SUPPLIED DATA →
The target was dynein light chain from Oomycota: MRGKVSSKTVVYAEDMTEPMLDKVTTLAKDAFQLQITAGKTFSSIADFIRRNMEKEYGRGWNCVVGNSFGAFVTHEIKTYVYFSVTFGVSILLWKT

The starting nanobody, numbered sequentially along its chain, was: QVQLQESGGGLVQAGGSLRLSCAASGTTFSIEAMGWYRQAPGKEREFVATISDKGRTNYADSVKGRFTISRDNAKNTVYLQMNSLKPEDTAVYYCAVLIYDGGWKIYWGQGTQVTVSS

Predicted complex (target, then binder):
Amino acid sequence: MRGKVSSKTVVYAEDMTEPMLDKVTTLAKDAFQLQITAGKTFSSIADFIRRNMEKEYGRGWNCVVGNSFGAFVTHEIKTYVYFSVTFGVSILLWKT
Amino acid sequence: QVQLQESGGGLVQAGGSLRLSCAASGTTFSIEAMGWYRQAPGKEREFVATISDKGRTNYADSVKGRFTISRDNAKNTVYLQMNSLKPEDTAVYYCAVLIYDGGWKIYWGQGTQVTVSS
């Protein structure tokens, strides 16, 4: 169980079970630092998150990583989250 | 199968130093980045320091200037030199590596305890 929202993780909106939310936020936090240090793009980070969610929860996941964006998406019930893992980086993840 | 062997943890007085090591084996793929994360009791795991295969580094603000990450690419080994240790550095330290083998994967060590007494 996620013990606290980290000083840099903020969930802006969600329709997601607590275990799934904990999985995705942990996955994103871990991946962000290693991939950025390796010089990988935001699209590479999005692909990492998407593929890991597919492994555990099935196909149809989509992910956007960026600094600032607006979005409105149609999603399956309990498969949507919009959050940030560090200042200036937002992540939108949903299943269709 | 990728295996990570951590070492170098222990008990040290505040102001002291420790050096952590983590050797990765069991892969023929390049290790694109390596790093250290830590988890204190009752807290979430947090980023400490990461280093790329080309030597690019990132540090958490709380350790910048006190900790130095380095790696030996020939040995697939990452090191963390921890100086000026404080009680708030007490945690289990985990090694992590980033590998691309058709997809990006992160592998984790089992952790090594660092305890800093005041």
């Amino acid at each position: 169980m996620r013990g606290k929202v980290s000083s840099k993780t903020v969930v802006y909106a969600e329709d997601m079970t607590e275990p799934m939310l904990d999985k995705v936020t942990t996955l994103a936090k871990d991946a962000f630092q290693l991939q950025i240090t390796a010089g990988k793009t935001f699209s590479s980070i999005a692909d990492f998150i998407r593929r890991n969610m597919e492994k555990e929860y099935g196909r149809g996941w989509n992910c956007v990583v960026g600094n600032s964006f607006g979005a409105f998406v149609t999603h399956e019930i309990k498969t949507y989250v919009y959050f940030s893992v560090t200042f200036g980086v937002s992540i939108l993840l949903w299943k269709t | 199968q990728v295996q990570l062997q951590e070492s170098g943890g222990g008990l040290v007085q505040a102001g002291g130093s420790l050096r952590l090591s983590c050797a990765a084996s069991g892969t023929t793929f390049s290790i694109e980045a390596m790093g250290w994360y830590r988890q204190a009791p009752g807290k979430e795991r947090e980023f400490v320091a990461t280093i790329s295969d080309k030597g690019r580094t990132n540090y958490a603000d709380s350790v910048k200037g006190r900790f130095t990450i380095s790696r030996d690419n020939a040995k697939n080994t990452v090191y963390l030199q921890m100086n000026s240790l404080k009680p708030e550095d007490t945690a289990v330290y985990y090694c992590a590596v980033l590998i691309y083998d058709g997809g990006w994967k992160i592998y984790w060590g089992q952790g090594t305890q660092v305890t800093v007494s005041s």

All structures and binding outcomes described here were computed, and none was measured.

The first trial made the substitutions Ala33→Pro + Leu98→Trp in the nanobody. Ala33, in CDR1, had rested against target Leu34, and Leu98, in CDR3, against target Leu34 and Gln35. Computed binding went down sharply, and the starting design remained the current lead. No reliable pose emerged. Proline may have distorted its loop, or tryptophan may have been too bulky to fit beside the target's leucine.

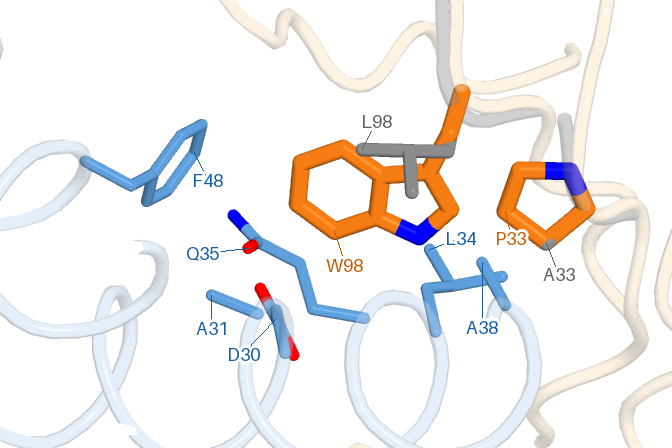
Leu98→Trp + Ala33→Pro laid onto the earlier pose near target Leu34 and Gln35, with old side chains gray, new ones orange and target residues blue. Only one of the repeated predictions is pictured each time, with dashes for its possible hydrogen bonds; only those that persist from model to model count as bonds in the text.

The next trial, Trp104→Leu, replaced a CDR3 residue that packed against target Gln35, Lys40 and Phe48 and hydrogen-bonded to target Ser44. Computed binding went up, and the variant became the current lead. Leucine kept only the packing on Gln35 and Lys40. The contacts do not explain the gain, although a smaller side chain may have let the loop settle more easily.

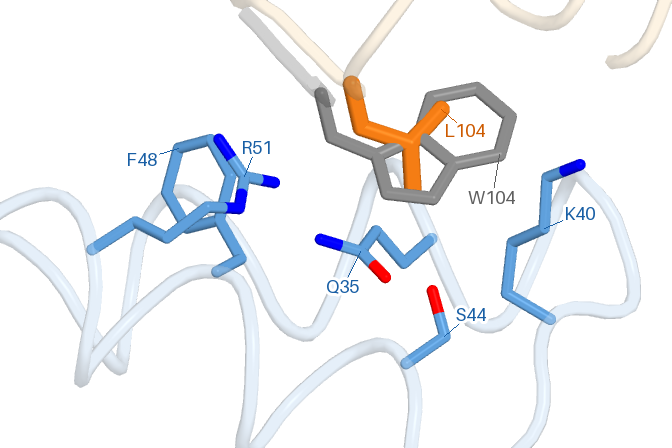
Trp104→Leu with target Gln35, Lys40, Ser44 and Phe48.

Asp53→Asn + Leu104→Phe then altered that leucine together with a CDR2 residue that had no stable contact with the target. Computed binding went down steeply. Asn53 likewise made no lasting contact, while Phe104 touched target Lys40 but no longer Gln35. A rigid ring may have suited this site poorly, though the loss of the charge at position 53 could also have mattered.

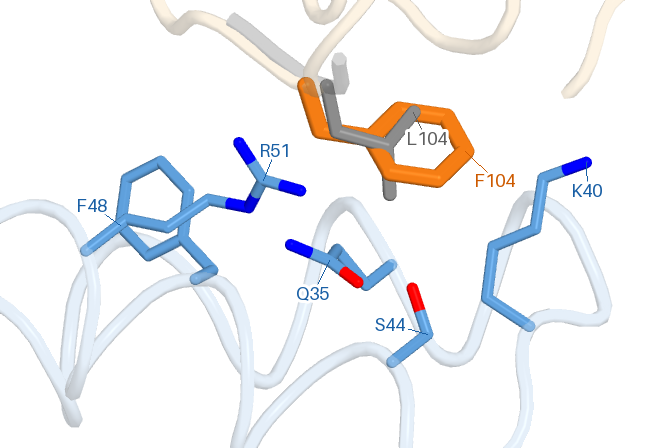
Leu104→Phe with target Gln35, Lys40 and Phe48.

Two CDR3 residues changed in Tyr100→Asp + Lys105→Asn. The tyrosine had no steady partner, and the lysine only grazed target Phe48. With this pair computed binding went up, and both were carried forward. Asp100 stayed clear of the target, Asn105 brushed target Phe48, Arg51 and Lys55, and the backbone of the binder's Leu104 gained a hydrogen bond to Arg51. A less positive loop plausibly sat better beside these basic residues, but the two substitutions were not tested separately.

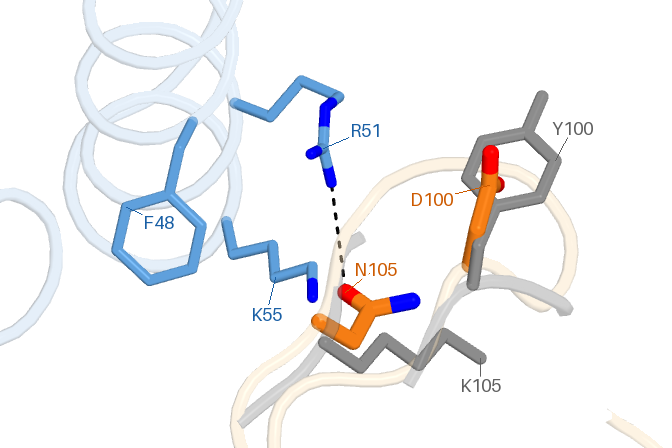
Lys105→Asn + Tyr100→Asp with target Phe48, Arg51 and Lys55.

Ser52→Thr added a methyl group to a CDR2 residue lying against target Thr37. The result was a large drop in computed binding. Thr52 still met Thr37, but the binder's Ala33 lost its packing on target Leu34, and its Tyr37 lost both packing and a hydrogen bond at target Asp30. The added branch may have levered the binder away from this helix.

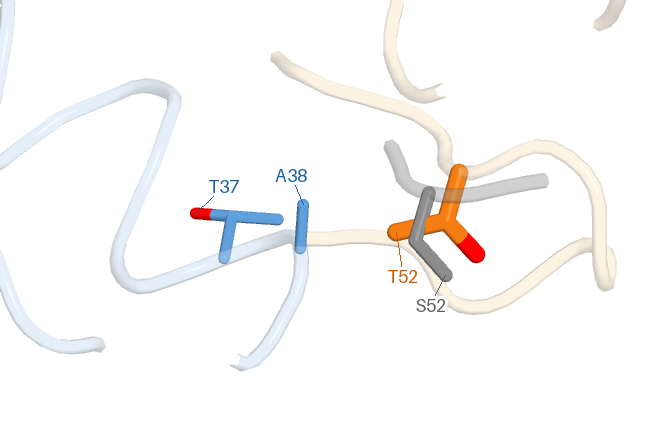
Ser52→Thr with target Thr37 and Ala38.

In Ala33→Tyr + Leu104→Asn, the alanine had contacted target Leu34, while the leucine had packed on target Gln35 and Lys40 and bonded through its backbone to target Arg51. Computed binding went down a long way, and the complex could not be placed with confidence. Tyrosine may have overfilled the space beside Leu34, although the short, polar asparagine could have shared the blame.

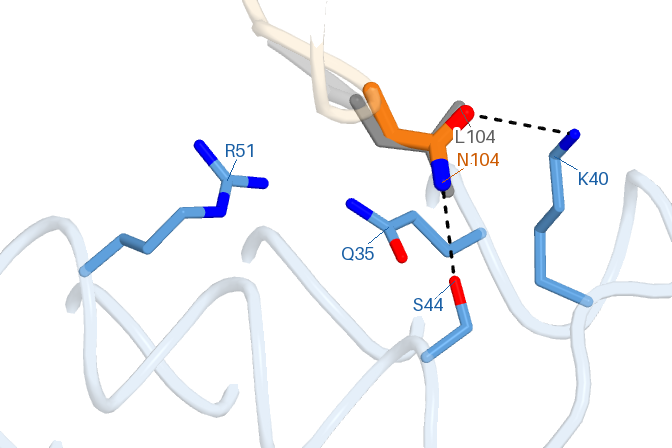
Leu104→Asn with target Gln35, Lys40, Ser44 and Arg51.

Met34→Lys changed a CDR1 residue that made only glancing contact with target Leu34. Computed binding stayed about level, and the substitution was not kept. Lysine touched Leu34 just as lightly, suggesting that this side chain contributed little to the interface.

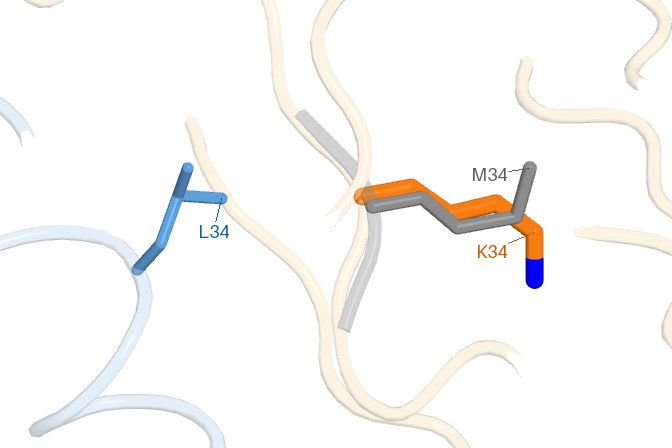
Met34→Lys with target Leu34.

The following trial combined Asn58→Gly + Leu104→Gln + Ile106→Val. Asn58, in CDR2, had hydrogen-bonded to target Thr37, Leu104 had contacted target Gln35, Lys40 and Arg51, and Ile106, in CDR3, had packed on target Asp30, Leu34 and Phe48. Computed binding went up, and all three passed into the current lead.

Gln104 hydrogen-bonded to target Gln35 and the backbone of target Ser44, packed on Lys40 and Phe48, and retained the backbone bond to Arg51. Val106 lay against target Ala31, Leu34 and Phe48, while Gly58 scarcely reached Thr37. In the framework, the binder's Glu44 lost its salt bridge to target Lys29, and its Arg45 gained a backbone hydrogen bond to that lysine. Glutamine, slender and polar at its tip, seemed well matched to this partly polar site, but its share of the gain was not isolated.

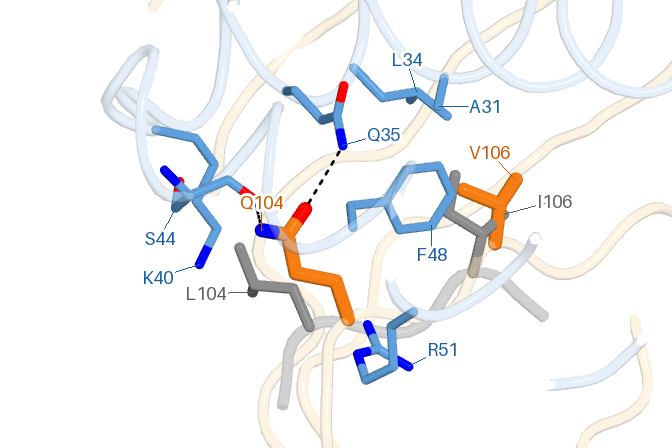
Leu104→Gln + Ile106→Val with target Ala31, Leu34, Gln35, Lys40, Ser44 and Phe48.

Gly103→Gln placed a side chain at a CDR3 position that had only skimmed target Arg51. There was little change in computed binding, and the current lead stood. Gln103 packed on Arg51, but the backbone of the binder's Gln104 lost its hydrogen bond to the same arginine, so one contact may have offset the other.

---

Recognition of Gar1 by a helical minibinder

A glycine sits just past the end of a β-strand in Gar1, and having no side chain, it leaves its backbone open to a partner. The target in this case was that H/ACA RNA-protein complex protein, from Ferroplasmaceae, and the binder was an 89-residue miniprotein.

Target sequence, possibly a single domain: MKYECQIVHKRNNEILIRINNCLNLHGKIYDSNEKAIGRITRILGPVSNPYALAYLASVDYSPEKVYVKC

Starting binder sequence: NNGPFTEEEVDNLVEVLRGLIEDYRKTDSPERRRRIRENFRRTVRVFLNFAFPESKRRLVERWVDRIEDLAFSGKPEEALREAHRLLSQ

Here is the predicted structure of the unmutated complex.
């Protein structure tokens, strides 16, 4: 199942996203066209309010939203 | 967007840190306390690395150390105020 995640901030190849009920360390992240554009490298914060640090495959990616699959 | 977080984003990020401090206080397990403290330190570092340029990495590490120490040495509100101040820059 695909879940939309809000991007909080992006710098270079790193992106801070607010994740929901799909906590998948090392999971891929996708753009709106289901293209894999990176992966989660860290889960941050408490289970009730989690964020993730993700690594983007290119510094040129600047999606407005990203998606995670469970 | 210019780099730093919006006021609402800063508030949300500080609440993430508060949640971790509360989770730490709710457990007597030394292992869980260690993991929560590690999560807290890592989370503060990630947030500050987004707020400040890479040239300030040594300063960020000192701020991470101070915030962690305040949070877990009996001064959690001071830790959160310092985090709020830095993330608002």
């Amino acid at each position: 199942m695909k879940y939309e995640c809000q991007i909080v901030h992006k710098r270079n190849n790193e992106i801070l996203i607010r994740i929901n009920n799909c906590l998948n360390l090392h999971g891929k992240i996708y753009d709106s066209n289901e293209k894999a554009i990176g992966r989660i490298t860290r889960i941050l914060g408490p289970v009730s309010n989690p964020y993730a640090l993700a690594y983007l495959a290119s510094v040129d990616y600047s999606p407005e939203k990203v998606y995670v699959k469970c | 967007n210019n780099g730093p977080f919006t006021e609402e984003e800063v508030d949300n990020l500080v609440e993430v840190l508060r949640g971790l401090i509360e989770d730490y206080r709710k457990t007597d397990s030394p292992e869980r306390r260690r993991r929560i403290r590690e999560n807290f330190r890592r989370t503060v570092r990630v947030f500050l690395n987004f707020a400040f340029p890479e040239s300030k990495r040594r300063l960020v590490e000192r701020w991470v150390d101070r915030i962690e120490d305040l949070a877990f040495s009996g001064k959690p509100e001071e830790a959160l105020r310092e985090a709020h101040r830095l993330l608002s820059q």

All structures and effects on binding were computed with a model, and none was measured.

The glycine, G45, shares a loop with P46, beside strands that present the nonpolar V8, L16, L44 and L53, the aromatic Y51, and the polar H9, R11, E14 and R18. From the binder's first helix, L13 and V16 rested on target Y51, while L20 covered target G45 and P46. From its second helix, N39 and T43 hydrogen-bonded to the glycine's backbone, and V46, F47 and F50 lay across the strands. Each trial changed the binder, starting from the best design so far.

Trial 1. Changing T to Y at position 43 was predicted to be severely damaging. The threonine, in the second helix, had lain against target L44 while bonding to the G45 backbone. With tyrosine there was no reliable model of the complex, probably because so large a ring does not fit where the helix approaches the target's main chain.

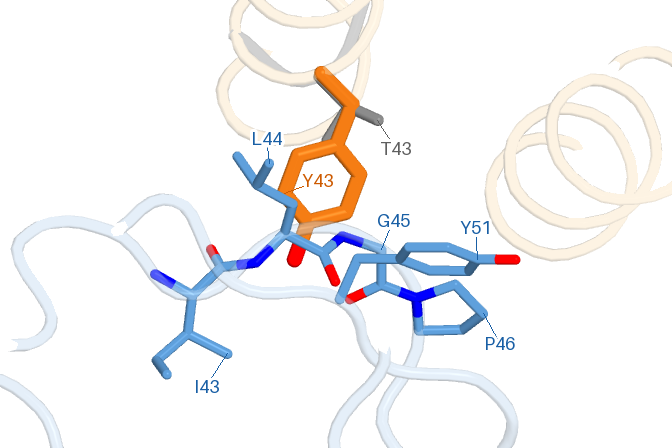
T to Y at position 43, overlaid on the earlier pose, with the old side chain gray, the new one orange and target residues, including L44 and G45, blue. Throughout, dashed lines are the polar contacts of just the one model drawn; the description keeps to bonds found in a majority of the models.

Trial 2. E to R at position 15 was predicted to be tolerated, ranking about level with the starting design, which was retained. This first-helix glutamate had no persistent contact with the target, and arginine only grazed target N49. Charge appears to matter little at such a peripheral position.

--

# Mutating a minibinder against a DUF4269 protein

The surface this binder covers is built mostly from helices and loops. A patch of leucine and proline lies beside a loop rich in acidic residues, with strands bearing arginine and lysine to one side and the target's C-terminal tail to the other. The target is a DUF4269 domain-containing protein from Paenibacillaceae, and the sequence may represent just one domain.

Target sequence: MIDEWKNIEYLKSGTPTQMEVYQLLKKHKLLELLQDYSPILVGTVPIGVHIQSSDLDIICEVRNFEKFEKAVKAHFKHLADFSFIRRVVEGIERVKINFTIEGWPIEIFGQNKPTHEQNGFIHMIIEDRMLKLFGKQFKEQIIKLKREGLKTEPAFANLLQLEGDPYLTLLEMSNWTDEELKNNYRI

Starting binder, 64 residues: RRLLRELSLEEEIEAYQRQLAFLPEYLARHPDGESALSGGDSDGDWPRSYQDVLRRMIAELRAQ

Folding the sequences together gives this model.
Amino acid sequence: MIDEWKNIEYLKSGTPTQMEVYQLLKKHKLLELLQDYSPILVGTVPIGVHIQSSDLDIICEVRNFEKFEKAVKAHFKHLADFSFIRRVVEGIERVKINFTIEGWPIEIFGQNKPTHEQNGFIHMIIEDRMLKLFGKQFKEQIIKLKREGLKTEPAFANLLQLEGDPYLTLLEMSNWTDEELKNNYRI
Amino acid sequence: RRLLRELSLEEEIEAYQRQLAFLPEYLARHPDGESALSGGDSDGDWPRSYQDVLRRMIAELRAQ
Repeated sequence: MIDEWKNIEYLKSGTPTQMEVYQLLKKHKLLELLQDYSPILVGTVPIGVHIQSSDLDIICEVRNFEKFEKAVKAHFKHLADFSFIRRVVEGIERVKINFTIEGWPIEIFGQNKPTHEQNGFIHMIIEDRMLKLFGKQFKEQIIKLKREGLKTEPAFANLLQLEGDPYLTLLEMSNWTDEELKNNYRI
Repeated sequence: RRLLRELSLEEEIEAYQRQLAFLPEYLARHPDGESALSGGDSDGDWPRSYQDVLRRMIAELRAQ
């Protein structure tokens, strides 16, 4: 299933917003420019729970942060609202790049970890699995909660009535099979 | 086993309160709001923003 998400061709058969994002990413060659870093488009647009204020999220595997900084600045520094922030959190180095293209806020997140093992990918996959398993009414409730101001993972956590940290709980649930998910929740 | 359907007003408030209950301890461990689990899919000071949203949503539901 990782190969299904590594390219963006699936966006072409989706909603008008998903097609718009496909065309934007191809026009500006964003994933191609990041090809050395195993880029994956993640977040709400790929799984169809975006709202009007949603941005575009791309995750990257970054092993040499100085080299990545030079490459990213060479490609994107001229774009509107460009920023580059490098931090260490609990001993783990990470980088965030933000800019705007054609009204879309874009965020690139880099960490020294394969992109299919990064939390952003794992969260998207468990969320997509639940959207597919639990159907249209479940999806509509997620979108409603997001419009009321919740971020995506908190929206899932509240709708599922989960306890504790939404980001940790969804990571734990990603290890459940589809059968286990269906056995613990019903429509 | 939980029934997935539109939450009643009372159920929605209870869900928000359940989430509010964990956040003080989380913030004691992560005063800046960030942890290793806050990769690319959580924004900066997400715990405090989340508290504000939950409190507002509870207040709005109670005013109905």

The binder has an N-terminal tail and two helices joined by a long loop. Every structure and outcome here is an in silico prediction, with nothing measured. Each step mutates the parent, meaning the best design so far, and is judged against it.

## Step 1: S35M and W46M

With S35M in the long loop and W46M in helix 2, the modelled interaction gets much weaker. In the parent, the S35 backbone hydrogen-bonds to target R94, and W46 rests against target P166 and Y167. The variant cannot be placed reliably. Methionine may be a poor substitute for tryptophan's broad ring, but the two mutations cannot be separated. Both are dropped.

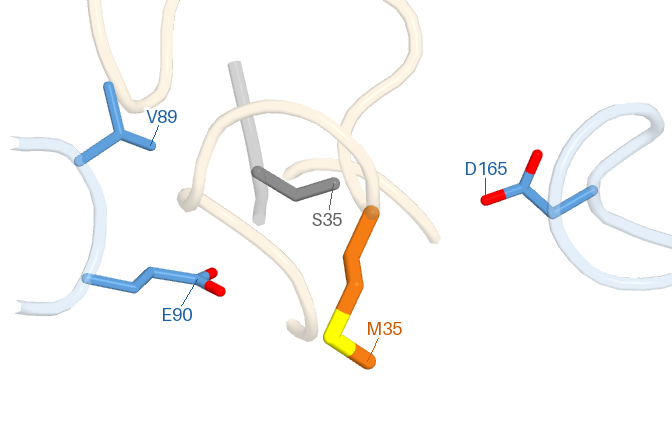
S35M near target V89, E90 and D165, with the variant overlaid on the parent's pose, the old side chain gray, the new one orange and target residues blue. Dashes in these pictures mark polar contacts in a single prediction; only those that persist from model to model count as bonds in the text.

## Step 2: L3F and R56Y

GOAL OF THE EXERCISE →
Take from the material above the lines running from the one with "The target was" through the one with "Predicted complex (target, then", and repeat them exactly, with nothing else.

COMPLETED TASK →
The target was dynein light chain from Oomycota: MRGKVSSKTVVYAEDMTEPMLDKVTTLAKDAFQLQITAGKTFSSIADFIRRNMEKEYGRGWNCVVGNSFGAFVTHEIKTYVYFSVTFGVSILLWKT

The starting nanobody, numbered sequentially along its chain, was: QVQLQESGGGLVQAGGSLRLSCAASGTTFSIEAMGWYRQAPGKEREFVATISDKGRTNYADSVKGRFTISRDNAKNTVYLQMNSLKPEDTAVYYCAVLIYDGGWKIYWGQGTQVTVSS

Predicted complex (target, then binder):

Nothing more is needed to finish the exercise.